Take each line of the data that contains the string "Repeated" and copy it.

[[ Entries provided open ]]

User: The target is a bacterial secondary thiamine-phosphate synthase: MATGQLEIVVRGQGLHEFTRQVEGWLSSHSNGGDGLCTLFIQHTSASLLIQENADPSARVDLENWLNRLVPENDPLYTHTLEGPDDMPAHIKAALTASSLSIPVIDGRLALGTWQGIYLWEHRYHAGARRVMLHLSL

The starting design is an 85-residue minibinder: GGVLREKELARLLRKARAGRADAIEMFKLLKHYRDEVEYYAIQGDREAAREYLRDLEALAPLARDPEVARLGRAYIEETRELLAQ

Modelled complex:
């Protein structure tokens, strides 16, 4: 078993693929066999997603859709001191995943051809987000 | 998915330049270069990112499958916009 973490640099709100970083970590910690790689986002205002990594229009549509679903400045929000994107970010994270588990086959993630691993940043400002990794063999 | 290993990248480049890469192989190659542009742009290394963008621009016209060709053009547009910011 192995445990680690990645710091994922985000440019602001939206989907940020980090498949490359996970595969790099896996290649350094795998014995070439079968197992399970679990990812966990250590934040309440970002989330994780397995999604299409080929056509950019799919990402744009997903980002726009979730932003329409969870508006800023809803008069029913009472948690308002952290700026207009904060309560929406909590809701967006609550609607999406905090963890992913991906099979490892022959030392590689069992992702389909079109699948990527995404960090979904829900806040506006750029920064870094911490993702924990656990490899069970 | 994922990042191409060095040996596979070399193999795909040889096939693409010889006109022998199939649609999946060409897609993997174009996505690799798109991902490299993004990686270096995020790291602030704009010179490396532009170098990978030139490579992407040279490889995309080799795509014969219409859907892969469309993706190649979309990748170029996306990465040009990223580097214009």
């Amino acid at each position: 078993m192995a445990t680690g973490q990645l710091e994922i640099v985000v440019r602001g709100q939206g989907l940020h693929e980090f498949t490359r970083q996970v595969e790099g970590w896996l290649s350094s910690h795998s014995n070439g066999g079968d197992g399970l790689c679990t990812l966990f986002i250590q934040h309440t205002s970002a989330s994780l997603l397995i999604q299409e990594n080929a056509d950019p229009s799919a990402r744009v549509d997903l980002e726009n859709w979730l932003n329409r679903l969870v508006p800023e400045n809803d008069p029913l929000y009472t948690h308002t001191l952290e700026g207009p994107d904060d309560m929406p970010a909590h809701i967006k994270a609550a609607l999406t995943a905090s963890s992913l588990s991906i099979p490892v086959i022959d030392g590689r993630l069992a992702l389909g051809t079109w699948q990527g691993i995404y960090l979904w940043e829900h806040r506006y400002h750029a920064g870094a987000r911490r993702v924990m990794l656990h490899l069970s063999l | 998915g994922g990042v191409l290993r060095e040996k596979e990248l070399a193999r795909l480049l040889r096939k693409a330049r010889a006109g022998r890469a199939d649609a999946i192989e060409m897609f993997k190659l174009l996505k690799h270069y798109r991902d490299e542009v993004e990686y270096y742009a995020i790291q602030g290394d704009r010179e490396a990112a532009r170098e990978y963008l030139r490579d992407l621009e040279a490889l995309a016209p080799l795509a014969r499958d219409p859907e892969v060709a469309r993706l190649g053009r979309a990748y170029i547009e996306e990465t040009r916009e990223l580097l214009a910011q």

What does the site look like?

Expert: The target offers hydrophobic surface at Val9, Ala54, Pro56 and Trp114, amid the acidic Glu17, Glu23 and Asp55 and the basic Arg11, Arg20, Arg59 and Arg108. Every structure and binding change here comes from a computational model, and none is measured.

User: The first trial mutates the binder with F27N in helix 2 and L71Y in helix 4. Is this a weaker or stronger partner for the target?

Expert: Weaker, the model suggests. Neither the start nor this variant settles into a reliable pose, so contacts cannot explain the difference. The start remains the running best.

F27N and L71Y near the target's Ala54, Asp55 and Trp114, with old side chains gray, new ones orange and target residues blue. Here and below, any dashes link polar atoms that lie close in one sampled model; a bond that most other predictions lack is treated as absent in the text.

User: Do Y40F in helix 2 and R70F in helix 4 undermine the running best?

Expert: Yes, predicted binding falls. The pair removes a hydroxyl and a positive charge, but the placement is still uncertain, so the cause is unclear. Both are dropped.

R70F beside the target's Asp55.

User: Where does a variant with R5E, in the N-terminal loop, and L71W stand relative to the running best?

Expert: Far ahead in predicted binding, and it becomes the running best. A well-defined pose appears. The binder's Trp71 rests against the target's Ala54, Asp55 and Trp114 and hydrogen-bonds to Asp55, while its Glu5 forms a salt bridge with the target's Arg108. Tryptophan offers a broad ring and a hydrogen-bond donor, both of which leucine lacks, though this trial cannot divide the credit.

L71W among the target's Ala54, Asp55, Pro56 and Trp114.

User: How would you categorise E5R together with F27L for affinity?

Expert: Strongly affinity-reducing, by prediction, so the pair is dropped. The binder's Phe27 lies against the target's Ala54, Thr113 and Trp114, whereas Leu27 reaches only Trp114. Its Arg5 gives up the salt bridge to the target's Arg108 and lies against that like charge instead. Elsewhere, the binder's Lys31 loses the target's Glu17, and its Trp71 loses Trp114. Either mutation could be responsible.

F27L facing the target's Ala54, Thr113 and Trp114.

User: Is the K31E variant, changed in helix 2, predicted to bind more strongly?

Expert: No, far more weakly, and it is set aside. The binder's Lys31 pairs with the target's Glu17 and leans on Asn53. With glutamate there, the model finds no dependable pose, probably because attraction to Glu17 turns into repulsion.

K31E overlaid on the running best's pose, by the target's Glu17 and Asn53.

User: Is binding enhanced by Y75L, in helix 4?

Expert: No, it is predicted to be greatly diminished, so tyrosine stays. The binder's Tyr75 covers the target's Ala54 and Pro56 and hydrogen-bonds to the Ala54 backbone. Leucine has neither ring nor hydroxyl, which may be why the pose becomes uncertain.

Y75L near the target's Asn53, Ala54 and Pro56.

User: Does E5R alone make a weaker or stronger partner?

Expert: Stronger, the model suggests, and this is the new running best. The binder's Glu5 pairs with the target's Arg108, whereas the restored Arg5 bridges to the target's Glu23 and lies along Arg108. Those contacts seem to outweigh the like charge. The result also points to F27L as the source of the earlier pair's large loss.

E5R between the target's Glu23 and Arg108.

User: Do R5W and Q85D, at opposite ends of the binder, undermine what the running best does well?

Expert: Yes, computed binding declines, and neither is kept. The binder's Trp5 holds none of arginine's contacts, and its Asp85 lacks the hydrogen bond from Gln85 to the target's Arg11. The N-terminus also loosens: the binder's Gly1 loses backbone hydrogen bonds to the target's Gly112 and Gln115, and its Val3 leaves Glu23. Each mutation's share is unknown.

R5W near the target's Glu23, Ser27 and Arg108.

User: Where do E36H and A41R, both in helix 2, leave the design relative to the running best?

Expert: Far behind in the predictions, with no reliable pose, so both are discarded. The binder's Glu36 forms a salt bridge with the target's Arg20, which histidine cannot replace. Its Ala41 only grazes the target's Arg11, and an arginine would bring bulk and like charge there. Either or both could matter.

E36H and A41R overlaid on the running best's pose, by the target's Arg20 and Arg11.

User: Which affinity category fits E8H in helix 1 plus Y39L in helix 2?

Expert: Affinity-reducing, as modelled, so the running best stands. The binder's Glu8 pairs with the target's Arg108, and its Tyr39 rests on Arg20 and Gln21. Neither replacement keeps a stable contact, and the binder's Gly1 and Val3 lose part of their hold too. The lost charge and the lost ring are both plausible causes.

[[ Entries provided closed ]]
[[ Entries provided open ]]

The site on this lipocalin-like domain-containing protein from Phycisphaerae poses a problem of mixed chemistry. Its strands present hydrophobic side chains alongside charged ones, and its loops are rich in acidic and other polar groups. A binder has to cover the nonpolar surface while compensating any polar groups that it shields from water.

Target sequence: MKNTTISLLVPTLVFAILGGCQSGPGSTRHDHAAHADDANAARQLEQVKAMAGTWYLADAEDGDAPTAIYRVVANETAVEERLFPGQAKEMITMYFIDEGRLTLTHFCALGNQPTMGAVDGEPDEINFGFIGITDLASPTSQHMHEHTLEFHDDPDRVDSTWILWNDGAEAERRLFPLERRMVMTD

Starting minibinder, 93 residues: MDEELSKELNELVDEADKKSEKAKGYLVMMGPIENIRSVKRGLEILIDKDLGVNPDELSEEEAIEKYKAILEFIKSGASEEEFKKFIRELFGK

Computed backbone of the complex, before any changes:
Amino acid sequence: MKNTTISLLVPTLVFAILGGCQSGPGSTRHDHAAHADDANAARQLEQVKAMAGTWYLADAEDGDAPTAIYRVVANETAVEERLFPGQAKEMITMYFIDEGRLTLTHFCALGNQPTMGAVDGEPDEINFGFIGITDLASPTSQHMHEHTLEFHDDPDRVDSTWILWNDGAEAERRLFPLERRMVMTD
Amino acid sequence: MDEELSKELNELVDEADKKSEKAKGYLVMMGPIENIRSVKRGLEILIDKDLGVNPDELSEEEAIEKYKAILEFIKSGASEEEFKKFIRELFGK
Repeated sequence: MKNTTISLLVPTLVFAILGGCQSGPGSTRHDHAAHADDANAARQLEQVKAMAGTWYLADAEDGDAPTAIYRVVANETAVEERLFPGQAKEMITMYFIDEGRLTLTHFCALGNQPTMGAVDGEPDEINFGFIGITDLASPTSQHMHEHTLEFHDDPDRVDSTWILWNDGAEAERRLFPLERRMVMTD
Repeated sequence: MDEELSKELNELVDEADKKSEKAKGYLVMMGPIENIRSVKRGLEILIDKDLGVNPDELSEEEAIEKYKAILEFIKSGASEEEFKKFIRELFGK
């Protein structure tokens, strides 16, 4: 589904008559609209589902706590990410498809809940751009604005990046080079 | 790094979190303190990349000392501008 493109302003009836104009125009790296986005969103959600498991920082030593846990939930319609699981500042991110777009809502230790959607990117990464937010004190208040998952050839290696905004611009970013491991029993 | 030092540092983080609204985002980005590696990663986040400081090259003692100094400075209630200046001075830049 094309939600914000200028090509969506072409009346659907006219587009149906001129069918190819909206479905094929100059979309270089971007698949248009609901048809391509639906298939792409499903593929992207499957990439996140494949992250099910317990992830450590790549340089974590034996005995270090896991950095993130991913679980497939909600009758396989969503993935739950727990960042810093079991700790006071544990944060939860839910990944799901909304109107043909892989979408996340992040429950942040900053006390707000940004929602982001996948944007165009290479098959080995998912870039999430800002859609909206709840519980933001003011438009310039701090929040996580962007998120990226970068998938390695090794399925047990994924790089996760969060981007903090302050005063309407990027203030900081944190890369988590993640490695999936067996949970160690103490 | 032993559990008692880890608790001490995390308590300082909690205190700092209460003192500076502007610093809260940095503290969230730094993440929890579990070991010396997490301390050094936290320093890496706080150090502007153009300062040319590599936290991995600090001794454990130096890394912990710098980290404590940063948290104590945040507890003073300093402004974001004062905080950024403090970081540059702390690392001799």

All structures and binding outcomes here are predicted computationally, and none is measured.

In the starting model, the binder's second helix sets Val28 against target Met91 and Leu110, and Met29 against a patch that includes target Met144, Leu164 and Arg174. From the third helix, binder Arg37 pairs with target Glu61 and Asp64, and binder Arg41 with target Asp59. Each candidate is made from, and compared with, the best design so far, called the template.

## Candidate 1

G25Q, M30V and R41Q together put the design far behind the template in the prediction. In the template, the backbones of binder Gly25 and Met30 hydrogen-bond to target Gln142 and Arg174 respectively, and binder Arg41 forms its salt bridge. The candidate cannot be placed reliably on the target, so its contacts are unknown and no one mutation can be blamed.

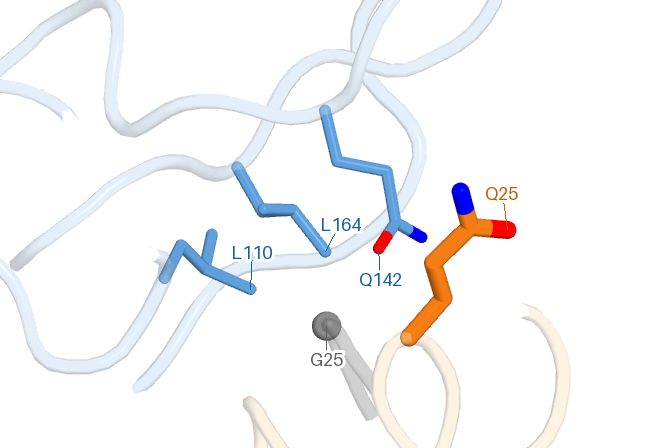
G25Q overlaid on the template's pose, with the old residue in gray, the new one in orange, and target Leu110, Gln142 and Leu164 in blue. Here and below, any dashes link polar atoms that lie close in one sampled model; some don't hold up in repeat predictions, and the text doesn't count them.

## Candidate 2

[[ Entries provided closed ]]
[[ Entries provided open ]]

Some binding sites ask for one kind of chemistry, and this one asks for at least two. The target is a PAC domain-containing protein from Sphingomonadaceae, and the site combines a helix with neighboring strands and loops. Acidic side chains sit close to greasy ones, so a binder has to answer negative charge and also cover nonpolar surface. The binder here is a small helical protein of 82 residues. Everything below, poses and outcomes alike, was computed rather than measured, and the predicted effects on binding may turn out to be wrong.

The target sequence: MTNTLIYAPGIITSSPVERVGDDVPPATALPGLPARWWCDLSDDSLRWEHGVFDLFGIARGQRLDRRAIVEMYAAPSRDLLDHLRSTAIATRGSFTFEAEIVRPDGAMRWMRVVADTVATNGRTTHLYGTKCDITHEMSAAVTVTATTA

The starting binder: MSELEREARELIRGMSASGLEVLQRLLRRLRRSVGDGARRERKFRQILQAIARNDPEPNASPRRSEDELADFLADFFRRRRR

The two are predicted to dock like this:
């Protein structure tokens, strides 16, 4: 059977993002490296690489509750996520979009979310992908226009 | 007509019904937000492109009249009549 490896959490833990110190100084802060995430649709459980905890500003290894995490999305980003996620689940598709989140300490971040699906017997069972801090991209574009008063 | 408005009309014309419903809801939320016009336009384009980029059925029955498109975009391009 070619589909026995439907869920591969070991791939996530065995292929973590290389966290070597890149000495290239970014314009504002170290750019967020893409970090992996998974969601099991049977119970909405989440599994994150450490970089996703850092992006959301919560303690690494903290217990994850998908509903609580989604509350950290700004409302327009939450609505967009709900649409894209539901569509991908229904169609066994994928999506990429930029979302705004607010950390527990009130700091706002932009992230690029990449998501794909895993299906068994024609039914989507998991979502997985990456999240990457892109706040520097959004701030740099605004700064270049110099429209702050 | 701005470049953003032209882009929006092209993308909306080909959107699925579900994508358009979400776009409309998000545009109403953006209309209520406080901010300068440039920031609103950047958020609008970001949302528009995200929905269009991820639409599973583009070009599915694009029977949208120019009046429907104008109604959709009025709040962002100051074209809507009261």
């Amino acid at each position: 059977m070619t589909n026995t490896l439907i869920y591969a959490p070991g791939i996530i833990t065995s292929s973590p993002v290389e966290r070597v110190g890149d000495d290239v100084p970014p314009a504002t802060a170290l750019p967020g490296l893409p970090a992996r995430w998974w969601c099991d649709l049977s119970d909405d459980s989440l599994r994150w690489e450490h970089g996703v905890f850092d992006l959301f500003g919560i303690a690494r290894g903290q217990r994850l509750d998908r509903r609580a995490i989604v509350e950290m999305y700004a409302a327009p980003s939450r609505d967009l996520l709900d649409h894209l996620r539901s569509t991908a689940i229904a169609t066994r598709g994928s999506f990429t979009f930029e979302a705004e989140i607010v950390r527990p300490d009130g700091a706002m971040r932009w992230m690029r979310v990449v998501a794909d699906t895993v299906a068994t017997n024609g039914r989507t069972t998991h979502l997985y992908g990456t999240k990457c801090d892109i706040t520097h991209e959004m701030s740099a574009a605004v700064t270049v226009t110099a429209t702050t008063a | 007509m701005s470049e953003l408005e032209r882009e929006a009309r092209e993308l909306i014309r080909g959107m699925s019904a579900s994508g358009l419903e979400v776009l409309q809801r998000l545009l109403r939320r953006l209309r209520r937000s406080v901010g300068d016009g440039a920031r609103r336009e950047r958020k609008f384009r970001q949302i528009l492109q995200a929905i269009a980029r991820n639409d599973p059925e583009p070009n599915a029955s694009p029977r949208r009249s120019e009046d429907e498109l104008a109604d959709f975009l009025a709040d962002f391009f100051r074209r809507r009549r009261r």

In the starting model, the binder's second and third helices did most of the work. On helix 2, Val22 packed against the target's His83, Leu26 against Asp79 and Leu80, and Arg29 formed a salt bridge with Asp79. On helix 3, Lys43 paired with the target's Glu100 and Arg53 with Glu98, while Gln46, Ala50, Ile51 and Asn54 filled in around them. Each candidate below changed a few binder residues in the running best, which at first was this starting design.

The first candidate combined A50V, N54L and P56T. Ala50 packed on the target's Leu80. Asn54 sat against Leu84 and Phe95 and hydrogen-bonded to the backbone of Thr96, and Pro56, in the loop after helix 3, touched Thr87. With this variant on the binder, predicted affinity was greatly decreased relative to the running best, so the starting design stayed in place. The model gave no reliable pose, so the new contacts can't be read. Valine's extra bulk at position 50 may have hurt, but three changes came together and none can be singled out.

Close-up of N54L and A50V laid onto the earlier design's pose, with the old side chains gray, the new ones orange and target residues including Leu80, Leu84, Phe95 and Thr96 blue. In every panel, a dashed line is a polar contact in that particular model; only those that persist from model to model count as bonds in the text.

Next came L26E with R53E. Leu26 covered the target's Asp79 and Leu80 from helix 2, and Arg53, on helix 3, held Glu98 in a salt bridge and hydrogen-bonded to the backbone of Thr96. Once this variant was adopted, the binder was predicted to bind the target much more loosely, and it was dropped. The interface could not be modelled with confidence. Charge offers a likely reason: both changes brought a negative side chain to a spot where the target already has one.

[[ Entries provided closed ]]

#### Solution for this problem:
Repeated sequence: MKNTTISLLVPTLVFAILGGCQSGPGSTRHDHAAHADDANAARQLEQVKAMAGTWYLADAEDGDAPTAIYRVVANETAVEERLFPGQAKEMITMYFIDEGRLTLTHFCALGNQPTMGAVDGEPDEINFGFIGITDLASPTSQHMHEHTLEFHDDPDRVDSTWILWNDGAEAERRLFPLERRMVMTD
Repeated sequence: MDEELSKELNELVDEADKKSEKAKGYLVMMGPIENIRSVKRGLEILIDKDLGVNPDELSEEEAIEKYKAILEFIKSGASEEEFKKFIRELFGK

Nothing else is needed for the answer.